Problem description:
All pictures are to be omitted while the lines starting at the line with "If the binder" and ending at the line with "Binder p.Asn64Gly beside" in the material below are retyped exactly, both ends included.

········

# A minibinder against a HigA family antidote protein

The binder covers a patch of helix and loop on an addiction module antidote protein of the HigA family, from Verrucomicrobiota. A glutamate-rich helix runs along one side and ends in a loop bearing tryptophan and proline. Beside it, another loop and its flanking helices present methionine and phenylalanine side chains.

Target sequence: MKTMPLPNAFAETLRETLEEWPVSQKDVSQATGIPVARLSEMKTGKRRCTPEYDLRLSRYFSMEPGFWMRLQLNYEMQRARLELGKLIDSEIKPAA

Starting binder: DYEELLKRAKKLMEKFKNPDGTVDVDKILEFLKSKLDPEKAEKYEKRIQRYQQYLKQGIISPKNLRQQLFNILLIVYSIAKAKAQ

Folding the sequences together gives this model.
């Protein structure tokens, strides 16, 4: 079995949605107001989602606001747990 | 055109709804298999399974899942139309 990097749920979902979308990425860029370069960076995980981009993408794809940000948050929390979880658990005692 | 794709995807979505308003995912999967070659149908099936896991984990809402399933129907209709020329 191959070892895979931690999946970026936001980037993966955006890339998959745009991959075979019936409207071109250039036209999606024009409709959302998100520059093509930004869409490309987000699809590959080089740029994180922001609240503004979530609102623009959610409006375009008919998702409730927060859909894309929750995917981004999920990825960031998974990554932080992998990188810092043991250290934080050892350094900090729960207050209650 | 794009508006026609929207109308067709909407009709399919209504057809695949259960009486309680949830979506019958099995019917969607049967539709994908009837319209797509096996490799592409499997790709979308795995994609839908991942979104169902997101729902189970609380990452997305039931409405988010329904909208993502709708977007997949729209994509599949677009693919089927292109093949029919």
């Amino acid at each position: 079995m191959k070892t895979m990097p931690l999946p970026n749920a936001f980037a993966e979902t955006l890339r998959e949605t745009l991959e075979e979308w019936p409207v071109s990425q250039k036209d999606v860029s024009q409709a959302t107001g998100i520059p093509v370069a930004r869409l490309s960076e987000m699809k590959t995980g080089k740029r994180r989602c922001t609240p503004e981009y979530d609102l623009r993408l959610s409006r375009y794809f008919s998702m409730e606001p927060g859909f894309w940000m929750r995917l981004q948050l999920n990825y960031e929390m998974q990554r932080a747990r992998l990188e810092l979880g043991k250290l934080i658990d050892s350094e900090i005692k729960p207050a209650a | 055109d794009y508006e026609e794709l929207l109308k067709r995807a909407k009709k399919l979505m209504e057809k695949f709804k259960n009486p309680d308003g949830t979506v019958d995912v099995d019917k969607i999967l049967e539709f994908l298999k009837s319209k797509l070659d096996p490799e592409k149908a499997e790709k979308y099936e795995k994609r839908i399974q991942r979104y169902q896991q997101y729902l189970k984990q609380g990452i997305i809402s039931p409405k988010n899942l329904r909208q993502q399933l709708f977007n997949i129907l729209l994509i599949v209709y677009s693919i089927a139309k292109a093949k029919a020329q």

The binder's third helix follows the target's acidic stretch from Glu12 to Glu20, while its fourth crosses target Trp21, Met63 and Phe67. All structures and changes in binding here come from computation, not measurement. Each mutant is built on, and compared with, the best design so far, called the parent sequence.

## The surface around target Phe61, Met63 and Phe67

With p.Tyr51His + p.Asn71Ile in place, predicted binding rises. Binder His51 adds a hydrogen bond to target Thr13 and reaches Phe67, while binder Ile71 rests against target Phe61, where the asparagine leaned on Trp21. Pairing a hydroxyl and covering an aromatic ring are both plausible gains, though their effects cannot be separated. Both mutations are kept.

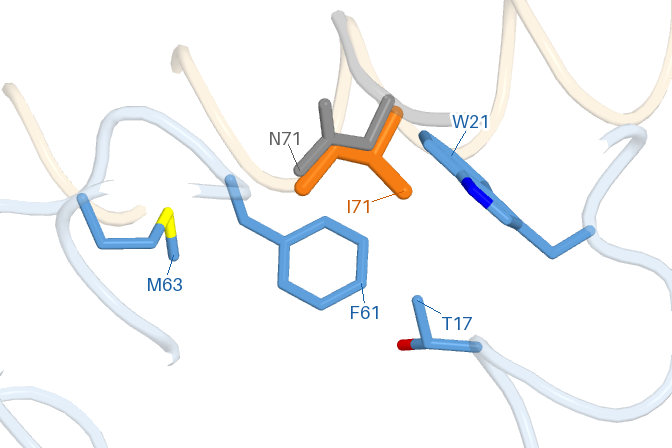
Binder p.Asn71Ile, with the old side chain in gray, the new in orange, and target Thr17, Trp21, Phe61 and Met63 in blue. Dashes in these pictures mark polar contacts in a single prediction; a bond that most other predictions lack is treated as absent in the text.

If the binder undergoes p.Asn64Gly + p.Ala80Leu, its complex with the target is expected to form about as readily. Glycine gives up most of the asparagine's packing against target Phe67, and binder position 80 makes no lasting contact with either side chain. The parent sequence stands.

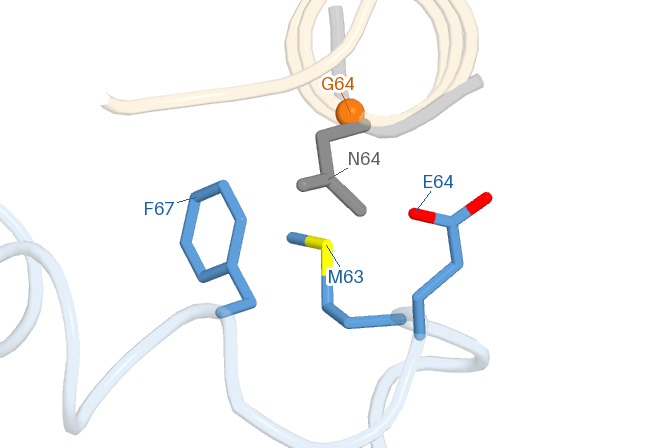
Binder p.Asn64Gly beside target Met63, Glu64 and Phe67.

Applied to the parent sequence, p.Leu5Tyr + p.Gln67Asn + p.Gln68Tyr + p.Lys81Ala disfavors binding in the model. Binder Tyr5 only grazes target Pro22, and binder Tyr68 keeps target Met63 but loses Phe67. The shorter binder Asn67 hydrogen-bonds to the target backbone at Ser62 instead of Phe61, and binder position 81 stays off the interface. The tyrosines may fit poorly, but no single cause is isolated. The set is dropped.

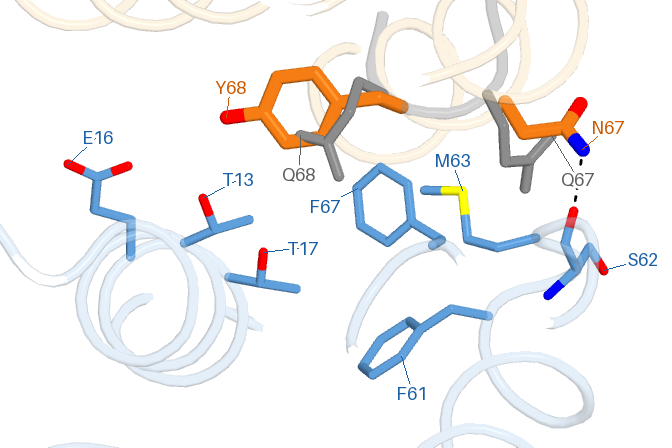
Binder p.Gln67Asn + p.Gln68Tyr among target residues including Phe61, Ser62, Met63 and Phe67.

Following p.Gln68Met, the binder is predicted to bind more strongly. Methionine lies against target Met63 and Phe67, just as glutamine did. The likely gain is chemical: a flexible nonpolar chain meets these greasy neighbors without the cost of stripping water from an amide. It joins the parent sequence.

········

Response for this exercise:
If the binder undergoes p.Asn64Gly + p.Ala80Leu, its complex with the target is expected to form about as readily. Glycine gives up most of the asparagine's packing against target Phe67, and binder position 80 makes no lasting contact with either side chain. The parent sequence stands.

Binder p.Asn64Gly beside target Met63, Glu64 and Phe67.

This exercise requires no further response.